Background: People who use drugs and experience homelessness are targets of public discourse about urban decay and significantly vulnerable to overdose mortality.
Objectives: We explored responses to overdose and housing crises from the perspectives of diverse stakeholders, media reports, and policy documents.
Methods: POLY HOME employs longitudinal ethnographic and qualitative methods to examine the
contexts of fentanyl-stimulant polysubstance use among people experiencing homelessness (PEH) and patterns and overdose vulnerability among PEH in San Francisco and New York, US. We conducted qualitative interviews with representatives (n=50) from local and national stakeholder groups, including substance use and housing services and drug user-led organizations, and reviewed local media reports and policy documents. Data were coded and analyzed using a modified grounded theory approach.
Results: Stakeholders emphasized the need to document how the proliferation of fentanyl and new adulterants (e.g., xylazine) and rising fentanyl-stimulant polysubstance use shape overdose vulnerability as PEH navigate ongoing housing crises. While local media reports consistently framed fentanyl as “unprecedented” and “exceptionally dangerous”, stakeholders contested such framings by focusing attention on structural factors that exacerbate overdose vulnerability (e.g., poverty, housing vulnerability, access to evidence-based substance use treatment and harm reduction services).

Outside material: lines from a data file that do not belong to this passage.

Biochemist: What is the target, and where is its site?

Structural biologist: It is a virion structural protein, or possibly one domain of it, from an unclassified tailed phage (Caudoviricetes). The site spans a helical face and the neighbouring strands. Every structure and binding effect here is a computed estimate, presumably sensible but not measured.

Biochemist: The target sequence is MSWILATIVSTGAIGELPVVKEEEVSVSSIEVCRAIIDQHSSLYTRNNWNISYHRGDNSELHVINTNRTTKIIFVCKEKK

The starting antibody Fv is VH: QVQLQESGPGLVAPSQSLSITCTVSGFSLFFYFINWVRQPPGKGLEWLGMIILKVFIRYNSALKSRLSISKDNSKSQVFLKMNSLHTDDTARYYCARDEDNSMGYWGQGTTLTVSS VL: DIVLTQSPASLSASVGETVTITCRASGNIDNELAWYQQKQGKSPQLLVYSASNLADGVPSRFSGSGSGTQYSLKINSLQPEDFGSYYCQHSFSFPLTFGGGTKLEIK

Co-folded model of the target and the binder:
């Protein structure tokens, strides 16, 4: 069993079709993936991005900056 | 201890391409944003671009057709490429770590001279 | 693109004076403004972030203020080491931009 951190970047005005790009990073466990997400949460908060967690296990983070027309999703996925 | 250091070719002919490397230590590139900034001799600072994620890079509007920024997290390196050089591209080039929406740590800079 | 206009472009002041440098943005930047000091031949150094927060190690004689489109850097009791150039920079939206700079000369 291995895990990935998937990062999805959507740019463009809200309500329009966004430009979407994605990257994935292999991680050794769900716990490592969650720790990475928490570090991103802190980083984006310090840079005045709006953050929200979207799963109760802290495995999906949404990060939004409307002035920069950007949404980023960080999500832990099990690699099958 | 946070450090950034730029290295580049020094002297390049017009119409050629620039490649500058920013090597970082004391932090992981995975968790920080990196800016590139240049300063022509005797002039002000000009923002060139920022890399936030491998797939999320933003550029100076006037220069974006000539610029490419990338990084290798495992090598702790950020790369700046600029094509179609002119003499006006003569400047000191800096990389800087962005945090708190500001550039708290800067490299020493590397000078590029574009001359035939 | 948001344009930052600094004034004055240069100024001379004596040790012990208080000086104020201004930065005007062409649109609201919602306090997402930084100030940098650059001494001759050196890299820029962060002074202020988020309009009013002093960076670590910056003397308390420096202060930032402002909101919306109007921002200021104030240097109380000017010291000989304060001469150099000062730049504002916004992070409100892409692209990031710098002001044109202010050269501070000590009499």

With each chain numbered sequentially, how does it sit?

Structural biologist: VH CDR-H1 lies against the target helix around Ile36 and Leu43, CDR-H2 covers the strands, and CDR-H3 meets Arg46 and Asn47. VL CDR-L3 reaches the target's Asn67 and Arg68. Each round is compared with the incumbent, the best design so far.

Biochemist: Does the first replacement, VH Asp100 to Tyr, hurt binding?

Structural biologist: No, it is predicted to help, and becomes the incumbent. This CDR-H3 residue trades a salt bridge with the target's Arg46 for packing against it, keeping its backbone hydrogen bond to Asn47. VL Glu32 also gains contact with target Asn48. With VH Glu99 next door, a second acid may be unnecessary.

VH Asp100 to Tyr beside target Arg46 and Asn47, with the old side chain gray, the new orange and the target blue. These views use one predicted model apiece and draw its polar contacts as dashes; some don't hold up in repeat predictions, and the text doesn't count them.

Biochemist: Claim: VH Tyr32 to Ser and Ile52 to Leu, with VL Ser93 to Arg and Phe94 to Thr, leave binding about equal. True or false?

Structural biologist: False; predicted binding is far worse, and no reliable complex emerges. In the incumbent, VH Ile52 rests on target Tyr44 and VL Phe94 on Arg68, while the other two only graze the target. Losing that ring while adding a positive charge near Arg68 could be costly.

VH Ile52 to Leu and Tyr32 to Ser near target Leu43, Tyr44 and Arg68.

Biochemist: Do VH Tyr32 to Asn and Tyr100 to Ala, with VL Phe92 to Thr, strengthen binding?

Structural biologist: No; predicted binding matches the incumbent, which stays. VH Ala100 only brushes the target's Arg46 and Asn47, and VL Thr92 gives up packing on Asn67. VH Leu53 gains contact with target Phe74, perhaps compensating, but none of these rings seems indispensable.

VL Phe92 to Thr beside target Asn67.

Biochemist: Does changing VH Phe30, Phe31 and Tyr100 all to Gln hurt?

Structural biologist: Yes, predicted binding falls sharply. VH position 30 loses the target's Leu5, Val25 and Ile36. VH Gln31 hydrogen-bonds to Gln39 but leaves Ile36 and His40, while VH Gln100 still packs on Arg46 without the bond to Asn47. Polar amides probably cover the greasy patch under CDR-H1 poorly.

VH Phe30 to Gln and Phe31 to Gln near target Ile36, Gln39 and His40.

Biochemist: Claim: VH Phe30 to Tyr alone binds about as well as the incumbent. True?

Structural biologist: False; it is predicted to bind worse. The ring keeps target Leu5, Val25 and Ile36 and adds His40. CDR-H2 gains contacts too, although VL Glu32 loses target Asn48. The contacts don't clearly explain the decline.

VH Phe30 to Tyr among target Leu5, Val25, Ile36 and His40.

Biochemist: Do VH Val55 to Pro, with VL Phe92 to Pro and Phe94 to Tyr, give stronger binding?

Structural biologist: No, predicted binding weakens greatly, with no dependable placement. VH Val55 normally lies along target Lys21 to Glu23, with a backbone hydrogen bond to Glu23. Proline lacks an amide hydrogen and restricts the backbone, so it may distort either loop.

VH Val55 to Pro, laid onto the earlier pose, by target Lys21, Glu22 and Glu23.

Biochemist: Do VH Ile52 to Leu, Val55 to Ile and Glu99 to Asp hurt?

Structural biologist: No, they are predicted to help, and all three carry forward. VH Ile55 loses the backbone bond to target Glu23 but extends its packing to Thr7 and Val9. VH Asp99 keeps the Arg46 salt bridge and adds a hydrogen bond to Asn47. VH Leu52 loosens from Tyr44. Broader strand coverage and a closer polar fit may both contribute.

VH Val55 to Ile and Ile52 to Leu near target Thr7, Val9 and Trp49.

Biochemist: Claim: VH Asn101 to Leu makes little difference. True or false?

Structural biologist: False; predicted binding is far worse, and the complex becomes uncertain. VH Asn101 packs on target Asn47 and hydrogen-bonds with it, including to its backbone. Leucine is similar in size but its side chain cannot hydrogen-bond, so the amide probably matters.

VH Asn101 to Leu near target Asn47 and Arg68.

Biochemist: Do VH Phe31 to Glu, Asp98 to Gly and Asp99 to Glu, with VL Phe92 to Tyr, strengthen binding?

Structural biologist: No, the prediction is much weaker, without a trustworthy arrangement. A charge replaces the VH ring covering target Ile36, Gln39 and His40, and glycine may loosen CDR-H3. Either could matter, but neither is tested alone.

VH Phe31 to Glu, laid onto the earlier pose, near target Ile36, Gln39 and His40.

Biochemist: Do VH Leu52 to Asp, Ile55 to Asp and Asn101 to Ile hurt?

Stakeholders expressed concern that ‘fentanyl exceptionalism’ was driving policy responses unsupported by evidence, such as criminalization (e.g., street sweeps, arrests) and mandated substance use treatment.
Implications: ‘Fentanyl exceptionalism’ intersects with homelessness to potentially drive punitive approaches to substance use and urgent attention toward underlying structural dynamics driving overdose vulnerability is needed.